### The problem
Your copy should hold every record verbatim and none of the pictures.

Stored records
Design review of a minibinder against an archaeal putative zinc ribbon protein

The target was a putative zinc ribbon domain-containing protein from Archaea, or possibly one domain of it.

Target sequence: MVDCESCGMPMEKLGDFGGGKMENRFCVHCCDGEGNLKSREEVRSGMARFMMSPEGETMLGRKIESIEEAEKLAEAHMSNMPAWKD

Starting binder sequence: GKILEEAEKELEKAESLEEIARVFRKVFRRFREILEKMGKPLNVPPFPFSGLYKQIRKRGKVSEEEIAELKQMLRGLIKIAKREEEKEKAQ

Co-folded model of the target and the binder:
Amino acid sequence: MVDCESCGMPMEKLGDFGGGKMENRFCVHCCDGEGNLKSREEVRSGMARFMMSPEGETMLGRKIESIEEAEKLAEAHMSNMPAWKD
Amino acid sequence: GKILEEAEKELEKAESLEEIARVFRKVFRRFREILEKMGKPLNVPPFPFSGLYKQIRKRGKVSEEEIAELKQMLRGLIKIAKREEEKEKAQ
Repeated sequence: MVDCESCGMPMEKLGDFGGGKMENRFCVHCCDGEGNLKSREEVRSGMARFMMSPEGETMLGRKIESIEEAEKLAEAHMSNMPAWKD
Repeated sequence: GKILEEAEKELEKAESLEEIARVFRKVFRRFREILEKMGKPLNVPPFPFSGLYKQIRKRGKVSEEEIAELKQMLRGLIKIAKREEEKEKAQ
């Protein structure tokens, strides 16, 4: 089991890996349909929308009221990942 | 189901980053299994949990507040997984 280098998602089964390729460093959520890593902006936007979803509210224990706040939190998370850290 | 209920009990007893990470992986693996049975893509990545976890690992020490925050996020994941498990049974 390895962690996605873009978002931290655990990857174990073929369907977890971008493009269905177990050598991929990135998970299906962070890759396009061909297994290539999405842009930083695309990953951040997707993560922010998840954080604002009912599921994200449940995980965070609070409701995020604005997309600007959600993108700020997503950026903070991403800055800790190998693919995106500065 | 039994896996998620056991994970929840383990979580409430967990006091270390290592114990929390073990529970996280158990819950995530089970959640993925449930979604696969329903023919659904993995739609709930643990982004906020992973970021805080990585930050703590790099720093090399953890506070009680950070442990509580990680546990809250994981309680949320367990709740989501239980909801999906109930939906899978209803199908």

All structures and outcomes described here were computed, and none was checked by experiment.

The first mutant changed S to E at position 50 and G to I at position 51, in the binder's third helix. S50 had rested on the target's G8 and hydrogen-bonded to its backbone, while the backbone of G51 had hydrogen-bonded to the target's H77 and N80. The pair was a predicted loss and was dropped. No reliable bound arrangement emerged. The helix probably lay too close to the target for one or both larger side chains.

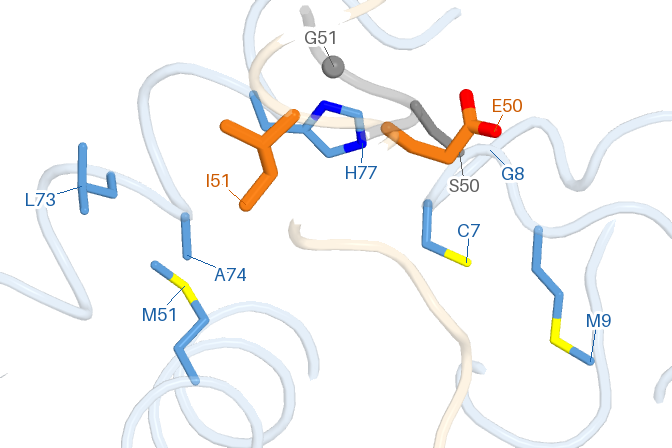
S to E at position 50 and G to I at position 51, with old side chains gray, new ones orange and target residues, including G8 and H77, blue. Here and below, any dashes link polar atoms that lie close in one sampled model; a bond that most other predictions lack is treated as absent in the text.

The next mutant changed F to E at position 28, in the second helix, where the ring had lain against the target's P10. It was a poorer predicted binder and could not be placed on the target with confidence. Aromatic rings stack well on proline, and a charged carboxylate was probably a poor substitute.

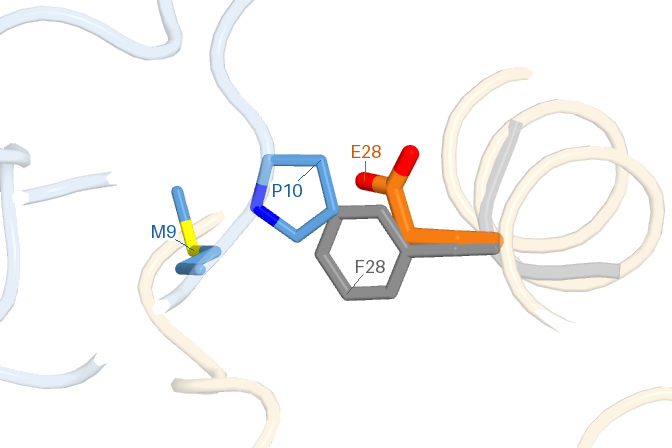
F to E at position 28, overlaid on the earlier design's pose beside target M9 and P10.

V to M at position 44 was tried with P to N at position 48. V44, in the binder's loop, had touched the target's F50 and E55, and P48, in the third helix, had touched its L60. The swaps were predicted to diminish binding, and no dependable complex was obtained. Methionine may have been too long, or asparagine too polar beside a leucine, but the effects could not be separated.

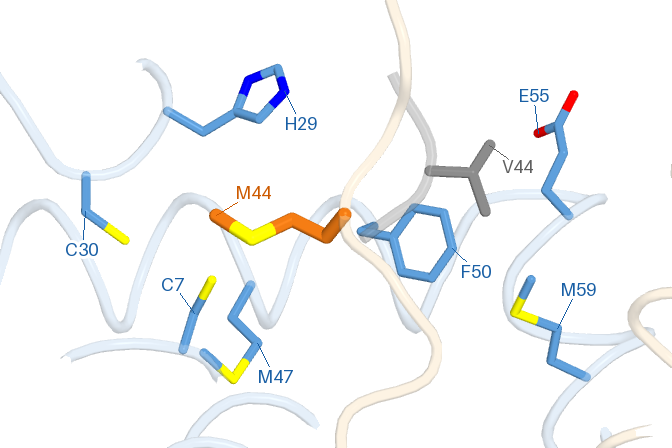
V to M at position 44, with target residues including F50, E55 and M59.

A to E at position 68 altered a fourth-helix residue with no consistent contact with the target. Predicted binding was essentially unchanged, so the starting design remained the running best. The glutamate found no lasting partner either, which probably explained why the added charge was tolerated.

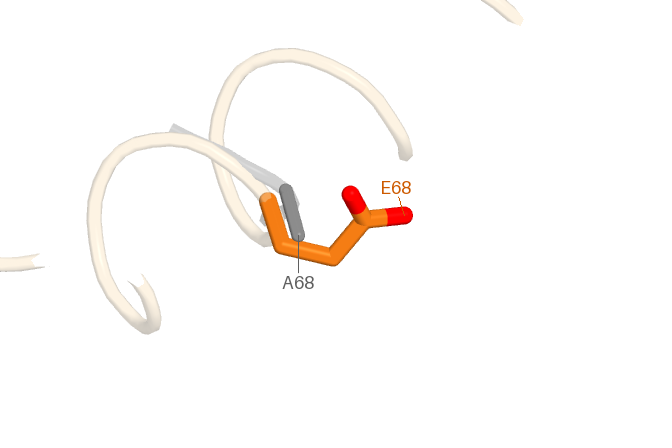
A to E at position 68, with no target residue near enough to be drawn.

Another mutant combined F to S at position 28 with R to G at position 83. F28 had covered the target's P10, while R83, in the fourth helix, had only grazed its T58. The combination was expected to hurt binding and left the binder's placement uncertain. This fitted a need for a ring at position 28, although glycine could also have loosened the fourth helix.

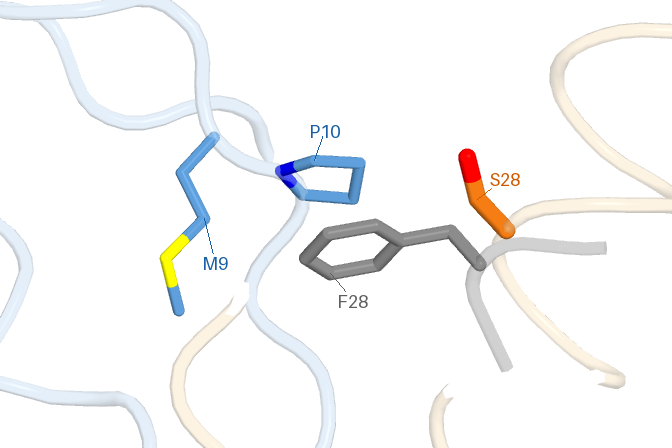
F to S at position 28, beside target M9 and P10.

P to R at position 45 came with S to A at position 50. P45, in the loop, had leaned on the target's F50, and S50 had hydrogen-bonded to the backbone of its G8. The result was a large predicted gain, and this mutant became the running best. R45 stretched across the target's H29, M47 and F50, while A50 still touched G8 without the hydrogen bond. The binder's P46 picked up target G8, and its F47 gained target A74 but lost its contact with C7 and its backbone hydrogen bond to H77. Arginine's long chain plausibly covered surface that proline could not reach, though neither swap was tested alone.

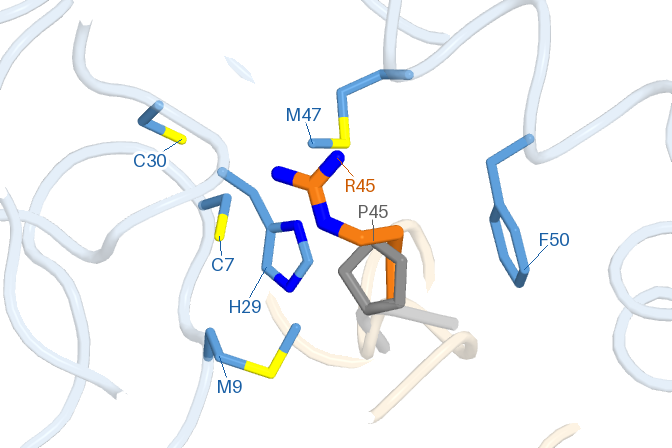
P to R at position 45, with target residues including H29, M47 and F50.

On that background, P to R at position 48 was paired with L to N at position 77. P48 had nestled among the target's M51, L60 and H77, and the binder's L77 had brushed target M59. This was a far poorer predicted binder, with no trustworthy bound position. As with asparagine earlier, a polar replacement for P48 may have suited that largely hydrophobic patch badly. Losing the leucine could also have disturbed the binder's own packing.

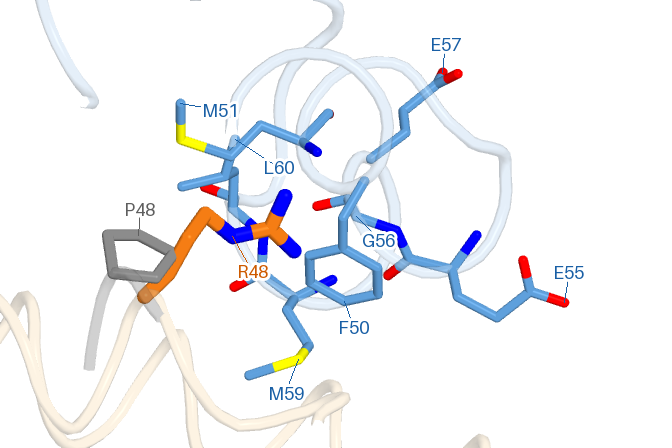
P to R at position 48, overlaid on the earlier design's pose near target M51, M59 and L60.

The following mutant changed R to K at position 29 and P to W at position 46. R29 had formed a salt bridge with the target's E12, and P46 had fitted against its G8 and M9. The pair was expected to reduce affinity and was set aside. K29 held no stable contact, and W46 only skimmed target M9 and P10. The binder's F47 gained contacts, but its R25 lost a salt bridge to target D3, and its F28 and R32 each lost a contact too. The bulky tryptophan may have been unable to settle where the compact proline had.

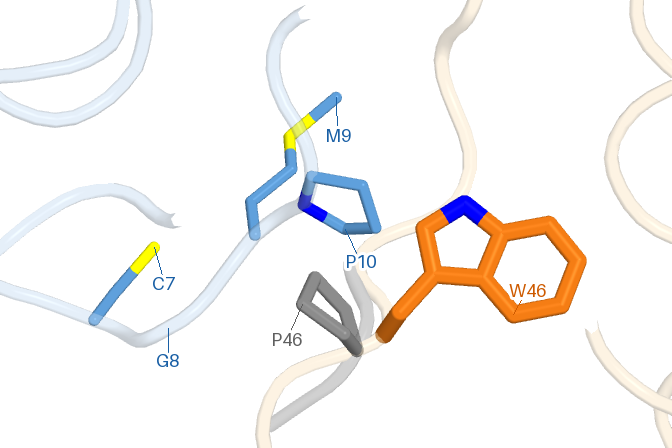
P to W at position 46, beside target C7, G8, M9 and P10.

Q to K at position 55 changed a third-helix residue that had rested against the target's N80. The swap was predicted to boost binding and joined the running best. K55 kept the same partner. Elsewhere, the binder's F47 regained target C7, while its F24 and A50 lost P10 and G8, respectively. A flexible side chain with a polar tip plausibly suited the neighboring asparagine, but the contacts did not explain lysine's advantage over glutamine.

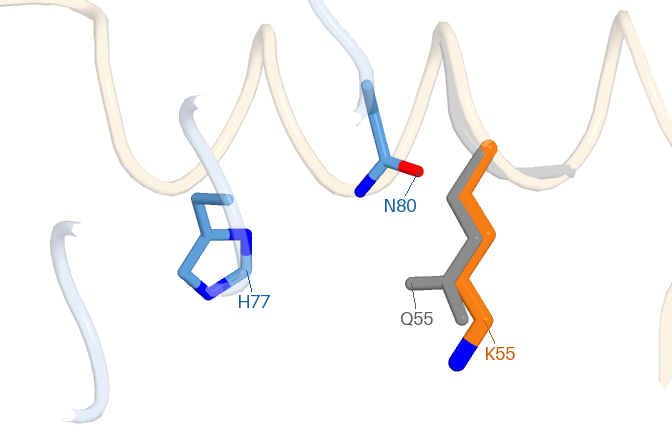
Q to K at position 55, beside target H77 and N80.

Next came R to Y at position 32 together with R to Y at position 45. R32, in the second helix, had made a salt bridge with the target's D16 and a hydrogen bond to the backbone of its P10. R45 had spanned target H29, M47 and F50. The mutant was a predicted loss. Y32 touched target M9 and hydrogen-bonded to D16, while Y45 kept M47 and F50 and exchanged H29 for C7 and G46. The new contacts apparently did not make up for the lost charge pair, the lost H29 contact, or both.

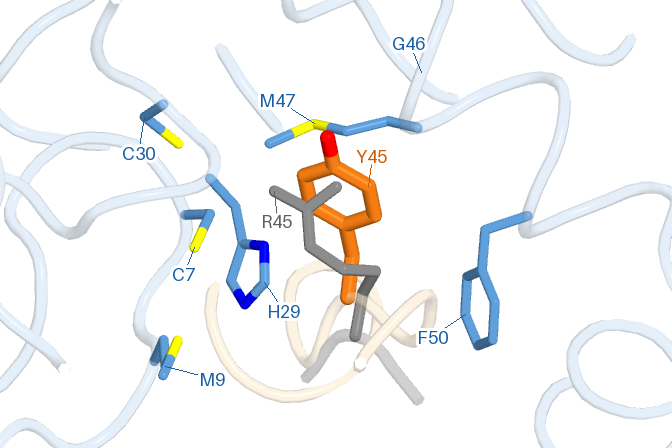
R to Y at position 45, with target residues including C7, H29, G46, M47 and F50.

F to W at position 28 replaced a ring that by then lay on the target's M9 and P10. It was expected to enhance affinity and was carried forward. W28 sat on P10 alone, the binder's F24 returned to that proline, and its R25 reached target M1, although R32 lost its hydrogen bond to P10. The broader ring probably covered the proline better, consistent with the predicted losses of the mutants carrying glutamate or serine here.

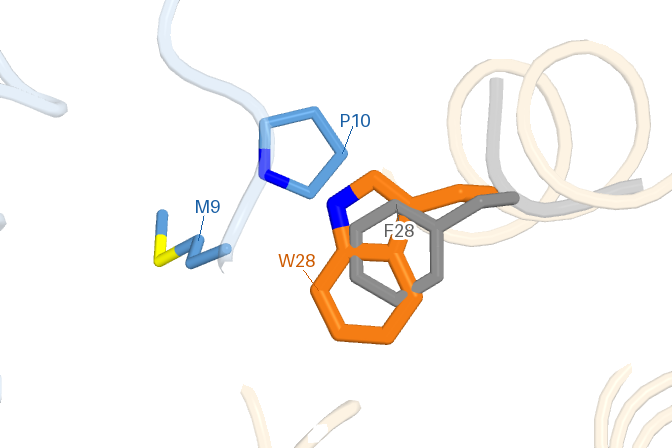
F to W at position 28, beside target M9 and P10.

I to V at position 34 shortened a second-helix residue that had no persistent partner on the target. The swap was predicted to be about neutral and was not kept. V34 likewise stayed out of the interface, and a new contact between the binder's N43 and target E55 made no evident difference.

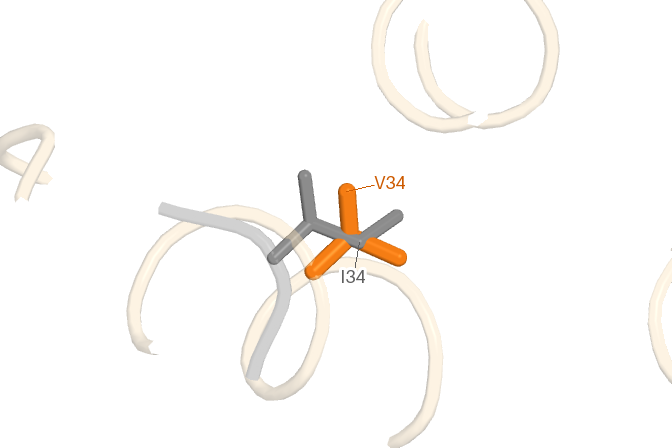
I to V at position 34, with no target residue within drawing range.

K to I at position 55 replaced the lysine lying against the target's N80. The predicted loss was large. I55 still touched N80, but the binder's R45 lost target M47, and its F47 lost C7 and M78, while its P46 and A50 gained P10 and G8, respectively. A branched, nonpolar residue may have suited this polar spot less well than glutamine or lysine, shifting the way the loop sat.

### Task answer
Design review of a minibinder against an archaeal putative zinc ribbon protein

The target was a putative zinc ribbon domain-containing protein from Archaea, or possibly one domain of it.

Target sequence: MVDCESCGMPMEKLGDFGGGKMENRFCVHCCDGEGNLKSREEVRSGMARFMMSPEGETMLGRKIESIEEAEKLAEAHMSNMPAWKD

Starting binder sequence: GKILEEAEKELEKAESLEEIARVFRKVFRRFREILEKMGKPLNVPPFPFSGLYKQIRKRGKVSEEEIAELKQMLRGLIKIAKREEEKEKAQ

Co-folded model of the target and the binder:
Amino acid sequence: MVDCESCGMPMEKLGDFGGGKMENRFCVHCCDGEGNLKSREEVRSGMARFMMSPEGETMLGRKIESIEEAEKLAEAHMSNMPAWKD
Amino acid sequence: GKILEEAEKELEKAESLEEIARVFRKVFRRFREILEKMGKPLNVPPFPFSGLYKQIRKRGKVSEEEIAELKQMLRGLIKIAKREEEKEKAQ
Repeated sequence: MVDCESCGMPMEKLGDFGGGKMENRFCVHCCDGEGNLKSREEVRSGMARFMMSPEGETMLGRKIESIEEAEKLAEAHMSNMPAWKD
Repeated sequence: GKILEEAEKELEKAESLEEIARVFRKVFRRFREILEKMGKPLNVPPFPFSGLYKQIRKRGKVSEEEIAELKQMLRGLIKIAKREEEKEKAQ
């Protein structure tokens, strides 16, 4: 089991890996349909929308009221990942 | 189901980053299994949990507040997984 280098998602089964390729460093959520890593902006936007979803509210224990706040939190998370850290 | 209920009990007893990470992986693996049975893509990545976890690992020490925050996020994941498990049974 390895962690996605873009978002931290655990990857174990073929369907977890971008493009269905177990050598991929990135998970299906962070890759396009061909297994290539999405842009930083695309990953951040997707993560922010998840954080604002009912599921994200449940995980965070609070409701995020604005997309600007959600993108700020997503950026903070991403800055800790190998693919995106500065 | 039994896996998620056991994970929840383990979580409430967990006091270390290592114990929390073990529970996280158990819950995530089970959640993925449930979604696969329903023919659904993995739609709930643990982004906020992973970021805080990585930050703590790099720093090399953890506070009680950070442990509580990680546990809250994981309680949320367990709740989501239980909801999906109930939906899978209803199908």

All structures and outcomes described here were computed, and none was checked by experiment.

The first mutant changed S to E at position 50 and G to I at position 51, in the binder's third helix. S50 had rested on the target's G8 and hydrogen-bonded to its backbone, while the backbone of G51 had hydrogen-bonded to the target's H77 and N80. The pair was a predicted loss and was dropped. No reliable bound arrangement emerged. The helix probably lay too close to the target for one or both larger side chains.

S to E at position 50 and G to I at position 51, with old side chains gray, new ones orange and target residues, including G8 and H77, blue. Here and below, any dashes link polar atoms that lie close in one sampled model; a bond that most other predictions lack is treated as absent in the text.

The next mutant changed F to E at position 28, in the second helix, where the ring had lain against the target's P10. It was a poorer predicted binder and could not be placed on the target with confidence. Aromatic rings stack well on proline, and a charged carboxylate was probably a poor substitute.

F to E at position 28, overlaid on the earlier design's pose beside target M9 and P10.

V to M at position 44 was tried with P to N at position 48. V44, in the binder's loop, had touched the target's F50 and E55, and P48, in the third helix, had touched its L60. The swaps were predicted to diminish binding, and no dependable complex was obtained. Methionine may have been too long, or asparagine too polar beside a leucine, but the effects could not be separated.

V to M at position 44, with target residues including F50, E55 and M59.

A to E at position 68 altered a fourth-helix residue with no consistent contact with the target. Predicted binding was essentially unchanged, so the starting design remained the running best. The glutamate found no lasting partner either, which probably explained why the added charge was tolerated.

A to E at position 68, with no target residue near enough to be drawn.

Another mutant combined F to S at position 28 with R to G at position 83. F28 had covered the target's P10, while R83, in the fourth helix, had only grazed its T58. The combination was expected to hurt binding and left the binder's placement uncertain. This fitted a need for a ring at position 28, although glycine could also have loosened the fourth helix.

F to S at position 28, beside target M9 and P10.

P to R at position 45 came with S to A at position 50. P45, in the loop, had leaned on the target's F50, and S50 had hydrogen-bonded to the backbone of its G8. The result was a large predicted gain, and this mutant became the running best. R45 stretched across the target's H29, M47 and F50, while A50 still touched G8 without the hydrogen bond. The binder's P46 picked up target G8, and its F47 gained target A74 but lost its contact with C7 and its backbone hydrogen bond to H77. Arginine's long chain plausibly covered surface that proline could not reach, though neither swap was tested alone.

P to R at position 45, with target residues including H29, M47 and F50.

On that background, P to R at position 48 was paired with L to N at position 77. P48 had nestled among the target's M51, L60 and H77, and the binder's L77 had brushed target M59. This was a far poorer predicted binder, with no trustworthy bound position. As with asparagine earlier, a polar replacement for P48 may have suited that largely hydrophobic patch badly. Losing the leucine could also have disturbed the binder's own packing.

P to R at position 48, overlaid on the earlier design's pose near target M51, M59 and L60.

The following mutant changed R to K at position 29 and P to W at position 46. R29 had formed a salt bridge with the target's E12, and P46 had fitted against its G8 and M9. The pair was expected to reduce affinity and was set aside. K29 held no stable contact, and W46 only skimmed target M9 and P10. The binder's F47 gained contacts, but its R25 lost a salt bridge to target D3, and its F28 and R32 each lost a contact too. The bulky tryptophan may have been unable to settle where the compact proline had.

P to W at position 46, beside target C7, G8, M9 and P10.

Q to K at position 55 changed a third-helix residue that had rested against the target's N80. The swap was predicted to boost binding and joined the running best. K55 kept the same partner. Elsewhere, the binder's F47 regained target C7, while its F24 and A50 lost P10 and G8, respectively. A flexible side chain with a polar tip plausibly suited the neighboring asparagine, but the contacts did not explain lysine's advantage over glutamine.

Q to K at position 55, beside target H77 and N80.

Next came R to Y at position 32 together with R to Y at position 45. R32, in the second helix, had made a salt bridge with the target's D16 and a hydrogen bond to the backbone of its P10. R45 had spanned target H29, M47 and F50. The mutant was a predicted loss. Y32 touched target M9 and hydrogen-bonded to D16, while Y45 kept M47 and F50 and exchanged H29 for C7 and G46. The new contacts apparently did not make up for the lost charge pair, the lost H29 contact, or both.

R to Y at position 45, with target residues including C7, H29, G46, M47 and F50.

F to W at position 28 replaced a ring that by then lay on the target's M9 and P10. It was expected to enhance affinity and was carried forward. W28 sat on P10 alone, the binder's F24 returned to that proline, and its R25 reached target M1, although R32 lost its hydrogen bond to P10. The broader ring probably covered the proline better, consistent with the predicted losses of the mutants carrying glutamate or serine here.

F to W at position 28, beside target M9 and P10.

I to V at position 34 shortened a second-helix residue that had no persistent partner on the target. The swap was predicted to be about neutral and was not kept. V34 likewise stayed out of the interface, and a new contact between the binder's N43 and target E55 made no evident difference.

I to V at position 34, with no target residue within drawing range.

K to I at position 55 replaced the lysine lying against the target's N80. The predicted loss was large. I55 still touched N80, but the binder's R45 lost target M47, and its F47 lost C7 and M78, while its P46 and A50 gained P10 and G8, respectively. A branched, nonpolar residue may have suited this polar spot less well than glutamine or lysine, shifting the way the loop sat.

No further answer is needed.